# [TASK BRIEF]
In the data below, the answer is the run of lines from the line containing "R108L with target" through the line containing "## T58D and L107R", both included; print it exactly and nothing else.

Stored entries
[Start of Attachment]

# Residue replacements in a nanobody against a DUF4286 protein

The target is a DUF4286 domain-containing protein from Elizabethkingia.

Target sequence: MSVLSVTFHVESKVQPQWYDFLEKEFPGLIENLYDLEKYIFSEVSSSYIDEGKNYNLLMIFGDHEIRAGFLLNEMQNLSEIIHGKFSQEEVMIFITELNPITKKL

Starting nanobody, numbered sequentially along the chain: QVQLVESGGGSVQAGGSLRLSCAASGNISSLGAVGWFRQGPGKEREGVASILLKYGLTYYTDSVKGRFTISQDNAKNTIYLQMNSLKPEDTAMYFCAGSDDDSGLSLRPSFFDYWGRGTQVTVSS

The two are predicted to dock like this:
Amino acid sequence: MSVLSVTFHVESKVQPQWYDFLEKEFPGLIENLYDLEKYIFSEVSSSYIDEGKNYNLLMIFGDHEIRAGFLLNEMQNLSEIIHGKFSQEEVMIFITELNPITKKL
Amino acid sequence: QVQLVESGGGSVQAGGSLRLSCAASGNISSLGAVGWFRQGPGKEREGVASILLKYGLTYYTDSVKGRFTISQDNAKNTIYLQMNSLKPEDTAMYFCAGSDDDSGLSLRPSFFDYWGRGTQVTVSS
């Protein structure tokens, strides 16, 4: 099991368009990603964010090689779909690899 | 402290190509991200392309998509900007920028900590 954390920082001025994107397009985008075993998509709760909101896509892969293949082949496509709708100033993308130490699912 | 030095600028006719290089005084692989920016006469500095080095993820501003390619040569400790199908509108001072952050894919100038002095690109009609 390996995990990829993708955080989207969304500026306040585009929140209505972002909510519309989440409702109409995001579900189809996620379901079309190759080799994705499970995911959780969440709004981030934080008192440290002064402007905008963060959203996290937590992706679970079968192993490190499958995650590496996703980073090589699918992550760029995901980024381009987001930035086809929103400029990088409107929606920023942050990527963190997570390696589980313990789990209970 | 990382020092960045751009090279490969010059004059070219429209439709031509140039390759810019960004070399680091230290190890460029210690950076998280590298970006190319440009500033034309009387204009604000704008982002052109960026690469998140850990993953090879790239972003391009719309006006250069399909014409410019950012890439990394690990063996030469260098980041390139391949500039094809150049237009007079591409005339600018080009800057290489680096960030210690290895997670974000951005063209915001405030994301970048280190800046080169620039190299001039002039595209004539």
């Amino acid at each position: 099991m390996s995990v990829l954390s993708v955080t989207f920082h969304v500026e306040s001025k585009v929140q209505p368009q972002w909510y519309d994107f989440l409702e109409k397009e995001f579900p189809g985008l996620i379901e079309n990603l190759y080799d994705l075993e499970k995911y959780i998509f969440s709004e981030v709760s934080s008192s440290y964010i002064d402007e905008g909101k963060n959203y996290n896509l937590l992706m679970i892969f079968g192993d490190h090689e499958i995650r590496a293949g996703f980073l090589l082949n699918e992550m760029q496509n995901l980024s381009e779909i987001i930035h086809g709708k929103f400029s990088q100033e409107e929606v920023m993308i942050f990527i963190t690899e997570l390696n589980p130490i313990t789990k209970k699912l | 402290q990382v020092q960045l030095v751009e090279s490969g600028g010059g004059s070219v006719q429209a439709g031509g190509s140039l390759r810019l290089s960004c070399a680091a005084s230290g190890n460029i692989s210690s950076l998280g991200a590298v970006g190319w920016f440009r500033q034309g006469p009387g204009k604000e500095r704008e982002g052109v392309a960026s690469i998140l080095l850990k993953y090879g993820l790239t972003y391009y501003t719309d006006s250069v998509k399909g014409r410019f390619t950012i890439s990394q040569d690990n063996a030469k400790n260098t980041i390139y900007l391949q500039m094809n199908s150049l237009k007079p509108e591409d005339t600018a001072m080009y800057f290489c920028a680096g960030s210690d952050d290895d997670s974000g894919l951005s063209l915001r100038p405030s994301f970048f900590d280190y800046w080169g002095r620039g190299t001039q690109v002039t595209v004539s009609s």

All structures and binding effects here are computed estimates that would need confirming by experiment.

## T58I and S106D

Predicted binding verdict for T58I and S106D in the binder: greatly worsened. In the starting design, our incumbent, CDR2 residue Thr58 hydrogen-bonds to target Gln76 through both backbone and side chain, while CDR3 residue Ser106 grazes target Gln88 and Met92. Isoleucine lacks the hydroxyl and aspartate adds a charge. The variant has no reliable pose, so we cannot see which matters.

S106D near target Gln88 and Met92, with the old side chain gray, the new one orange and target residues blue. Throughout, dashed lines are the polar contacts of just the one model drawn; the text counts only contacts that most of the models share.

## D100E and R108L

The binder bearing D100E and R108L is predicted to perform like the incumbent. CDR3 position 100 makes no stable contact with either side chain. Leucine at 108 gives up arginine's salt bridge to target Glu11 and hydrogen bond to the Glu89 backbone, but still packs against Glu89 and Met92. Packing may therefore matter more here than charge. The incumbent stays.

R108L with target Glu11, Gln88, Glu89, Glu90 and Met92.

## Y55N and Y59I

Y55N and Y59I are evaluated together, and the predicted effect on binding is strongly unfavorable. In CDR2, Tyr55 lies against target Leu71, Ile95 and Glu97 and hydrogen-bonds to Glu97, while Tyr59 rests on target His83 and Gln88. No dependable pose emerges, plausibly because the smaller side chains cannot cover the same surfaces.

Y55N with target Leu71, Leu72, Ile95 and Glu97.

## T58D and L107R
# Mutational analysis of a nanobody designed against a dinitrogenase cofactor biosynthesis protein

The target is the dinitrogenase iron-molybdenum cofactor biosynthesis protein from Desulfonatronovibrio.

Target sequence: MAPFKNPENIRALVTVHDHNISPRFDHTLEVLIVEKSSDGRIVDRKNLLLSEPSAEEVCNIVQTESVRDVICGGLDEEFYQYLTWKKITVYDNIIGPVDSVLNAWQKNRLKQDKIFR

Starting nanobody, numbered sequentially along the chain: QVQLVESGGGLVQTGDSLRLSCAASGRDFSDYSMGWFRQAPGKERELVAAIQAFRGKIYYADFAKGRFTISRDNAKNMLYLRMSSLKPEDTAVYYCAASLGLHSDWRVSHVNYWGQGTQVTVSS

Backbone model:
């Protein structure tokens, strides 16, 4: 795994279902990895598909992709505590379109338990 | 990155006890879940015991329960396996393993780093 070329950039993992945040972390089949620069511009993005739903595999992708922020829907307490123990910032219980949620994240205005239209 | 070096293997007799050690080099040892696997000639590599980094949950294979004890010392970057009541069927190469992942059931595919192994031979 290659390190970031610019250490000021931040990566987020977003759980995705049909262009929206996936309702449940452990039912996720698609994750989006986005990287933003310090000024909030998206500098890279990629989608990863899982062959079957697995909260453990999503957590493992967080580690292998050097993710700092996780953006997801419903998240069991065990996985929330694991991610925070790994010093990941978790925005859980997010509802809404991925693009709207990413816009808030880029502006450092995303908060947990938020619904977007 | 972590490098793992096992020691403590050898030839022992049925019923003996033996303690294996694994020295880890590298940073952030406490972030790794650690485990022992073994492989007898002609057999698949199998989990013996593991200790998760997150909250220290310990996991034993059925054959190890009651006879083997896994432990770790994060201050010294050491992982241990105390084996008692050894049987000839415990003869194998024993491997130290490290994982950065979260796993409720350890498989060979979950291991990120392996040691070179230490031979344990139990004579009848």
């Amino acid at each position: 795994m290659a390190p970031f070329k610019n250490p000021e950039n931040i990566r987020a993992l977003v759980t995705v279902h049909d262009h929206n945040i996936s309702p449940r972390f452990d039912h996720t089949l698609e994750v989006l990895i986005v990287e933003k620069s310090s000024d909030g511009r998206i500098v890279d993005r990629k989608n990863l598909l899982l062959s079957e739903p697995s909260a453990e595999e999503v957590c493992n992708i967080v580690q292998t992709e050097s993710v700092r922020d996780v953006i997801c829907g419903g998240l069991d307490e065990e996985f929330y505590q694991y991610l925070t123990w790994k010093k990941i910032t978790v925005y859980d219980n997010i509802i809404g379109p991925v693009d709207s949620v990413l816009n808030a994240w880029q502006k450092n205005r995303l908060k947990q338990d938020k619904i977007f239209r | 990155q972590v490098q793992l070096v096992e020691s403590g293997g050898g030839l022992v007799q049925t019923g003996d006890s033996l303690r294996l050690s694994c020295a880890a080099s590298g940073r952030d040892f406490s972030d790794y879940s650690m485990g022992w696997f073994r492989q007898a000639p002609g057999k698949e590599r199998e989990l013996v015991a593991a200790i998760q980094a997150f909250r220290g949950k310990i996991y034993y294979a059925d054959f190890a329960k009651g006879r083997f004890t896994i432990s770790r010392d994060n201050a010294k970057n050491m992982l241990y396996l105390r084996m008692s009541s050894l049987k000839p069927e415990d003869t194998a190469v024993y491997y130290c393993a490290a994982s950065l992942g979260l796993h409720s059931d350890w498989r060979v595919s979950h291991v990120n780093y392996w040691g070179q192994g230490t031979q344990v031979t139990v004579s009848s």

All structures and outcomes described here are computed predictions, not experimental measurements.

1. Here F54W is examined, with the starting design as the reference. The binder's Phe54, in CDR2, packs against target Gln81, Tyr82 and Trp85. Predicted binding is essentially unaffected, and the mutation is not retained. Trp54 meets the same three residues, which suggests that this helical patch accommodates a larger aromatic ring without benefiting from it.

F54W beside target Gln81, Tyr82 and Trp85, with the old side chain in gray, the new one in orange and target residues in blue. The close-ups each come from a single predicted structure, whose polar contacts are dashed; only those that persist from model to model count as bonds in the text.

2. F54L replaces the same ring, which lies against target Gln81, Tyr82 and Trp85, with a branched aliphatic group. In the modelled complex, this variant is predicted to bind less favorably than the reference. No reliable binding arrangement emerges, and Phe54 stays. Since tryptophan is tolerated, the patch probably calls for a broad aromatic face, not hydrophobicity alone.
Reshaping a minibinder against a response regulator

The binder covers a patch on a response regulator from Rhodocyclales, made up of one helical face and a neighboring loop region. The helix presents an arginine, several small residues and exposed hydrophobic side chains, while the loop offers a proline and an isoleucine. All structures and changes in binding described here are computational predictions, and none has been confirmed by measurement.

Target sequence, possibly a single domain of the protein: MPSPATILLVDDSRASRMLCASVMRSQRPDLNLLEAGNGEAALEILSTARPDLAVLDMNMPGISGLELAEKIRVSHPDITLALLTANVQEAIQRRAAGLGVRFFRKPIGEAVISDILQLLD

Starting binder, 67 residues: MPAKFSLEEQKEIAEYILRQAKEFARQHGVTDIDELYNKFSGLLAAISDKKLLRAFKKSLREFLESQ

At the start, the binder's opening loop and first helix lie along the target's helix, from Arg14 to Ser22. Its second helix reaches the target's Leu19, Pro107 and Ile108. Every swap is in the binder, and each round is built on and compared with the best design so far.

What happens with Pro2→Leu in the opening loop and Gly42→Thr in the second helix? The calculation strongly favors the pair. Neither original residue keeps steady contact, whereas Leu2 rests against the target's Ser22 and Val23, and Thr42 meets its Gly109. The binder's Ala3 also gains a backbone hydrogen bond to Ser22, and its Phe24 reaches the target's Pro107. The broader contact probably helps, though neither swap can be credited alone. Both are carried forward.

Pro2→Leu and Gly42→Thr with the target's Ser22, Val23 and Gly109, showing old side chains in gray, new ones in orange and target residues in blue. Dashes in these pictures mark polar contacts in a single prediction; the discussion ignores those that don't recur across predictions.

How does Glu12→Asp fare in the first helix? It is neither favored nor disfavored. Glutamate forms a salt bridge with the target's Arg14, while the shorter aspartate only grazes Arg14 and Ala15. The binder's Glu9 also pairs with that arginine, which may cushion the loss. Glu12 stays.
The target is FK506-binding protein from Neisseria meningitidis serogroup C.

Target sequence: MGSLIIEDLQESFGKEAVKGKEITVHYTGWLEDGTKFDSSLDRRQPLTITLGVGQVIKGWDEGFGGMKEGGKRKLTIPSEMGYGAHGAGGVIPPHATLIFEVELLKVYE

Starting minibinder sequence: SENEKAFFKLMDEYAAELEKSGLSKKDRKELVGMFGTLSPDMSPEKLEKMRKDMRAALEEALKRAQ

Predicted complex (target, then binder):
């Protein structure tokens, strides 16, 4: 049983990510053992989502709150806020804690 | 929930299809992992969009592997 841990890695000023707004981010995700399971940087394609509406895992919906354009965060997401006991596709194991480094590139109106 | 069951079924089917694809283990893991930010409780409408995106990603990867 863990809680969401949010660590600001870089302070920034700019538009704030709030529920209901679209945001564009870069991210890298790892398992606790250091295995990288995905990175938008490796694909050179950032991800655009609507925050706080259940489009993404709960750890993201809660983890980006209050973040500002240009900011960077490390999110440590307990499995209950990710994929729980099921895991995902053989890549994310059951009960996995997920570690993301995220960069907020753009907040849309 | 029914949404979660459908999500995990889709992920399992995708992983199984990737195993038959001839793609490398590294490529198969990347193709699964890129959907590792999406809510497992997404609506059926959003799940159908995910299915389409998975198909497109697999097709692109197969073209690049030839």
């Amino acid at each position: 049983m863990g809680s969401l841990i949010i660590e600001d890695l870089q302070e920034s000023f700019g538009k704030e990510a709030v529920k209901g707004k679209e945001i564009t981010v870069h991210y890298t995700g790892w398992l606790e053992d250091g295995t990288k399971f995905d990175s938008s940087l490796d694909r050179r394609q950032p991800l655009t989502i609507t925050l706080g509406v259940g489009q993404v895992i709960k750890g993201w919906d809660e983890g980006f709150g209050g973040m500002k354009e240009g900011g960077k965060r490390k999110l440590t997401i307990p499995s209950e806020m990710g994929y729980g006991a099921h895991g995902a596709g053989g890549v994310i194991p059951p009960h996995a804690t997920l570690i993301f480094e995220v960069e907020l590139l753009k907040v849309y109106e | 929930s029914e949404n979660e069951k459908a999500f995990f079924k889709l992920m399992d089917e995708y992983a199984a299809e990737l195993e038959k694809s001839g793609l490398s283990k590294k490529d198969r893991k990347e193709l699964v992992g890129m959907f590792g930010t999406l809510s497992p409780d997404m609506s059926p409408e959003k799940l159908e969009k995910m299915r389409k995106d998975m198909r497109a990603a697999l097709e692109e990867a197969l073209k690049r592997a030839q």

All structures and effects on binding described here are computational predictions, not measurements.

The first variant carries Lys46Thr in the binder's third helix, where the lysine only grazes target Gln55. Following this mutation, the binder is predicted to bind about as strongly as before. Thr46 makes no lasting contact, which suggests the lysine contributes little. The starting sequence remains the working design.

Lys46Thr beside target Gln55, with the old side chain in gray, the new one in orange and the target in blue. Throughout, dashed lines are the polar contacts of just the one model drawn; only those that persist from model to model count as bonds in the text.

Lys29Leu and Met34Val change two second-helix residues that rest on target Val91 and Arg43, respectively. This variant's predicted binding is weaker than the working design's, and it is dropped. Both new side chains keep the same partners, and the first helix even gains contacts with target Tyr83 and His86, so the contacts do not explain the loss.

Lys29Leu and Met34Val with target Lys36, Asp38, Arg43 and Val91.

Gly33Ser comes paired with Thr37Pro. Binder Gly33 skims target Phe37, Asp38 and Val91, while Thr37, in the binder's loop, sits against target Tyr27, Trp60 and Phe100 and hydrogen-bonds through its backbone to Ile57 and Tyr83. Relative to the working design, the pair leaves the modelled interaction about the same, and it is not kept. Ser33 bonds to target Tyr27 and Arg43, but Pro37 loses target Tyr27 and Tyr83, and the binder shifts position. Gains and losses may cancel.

[End of Attachment]

# [RESPONSE]
R108L with target Glu11, Gln88, Glu89, Glu90 and Met92.

## Y55N and Y59I

Y55N and Y59I are evaluated together, and the predicted effect on binding is strongly unfavorable. In CDR2, Tyr55 lies against target Leu71, Ile95 and Glu97 and hydrogen-bonds to Glu97, while Tyr59 rests on target His83 and Gln88. No dependable pose emerges, plausibly because the smaller side chains cannot cover the same surfaces.

Y55N with target Leu71, Leu72, Ile95 and Glu97.

## T58D and L107R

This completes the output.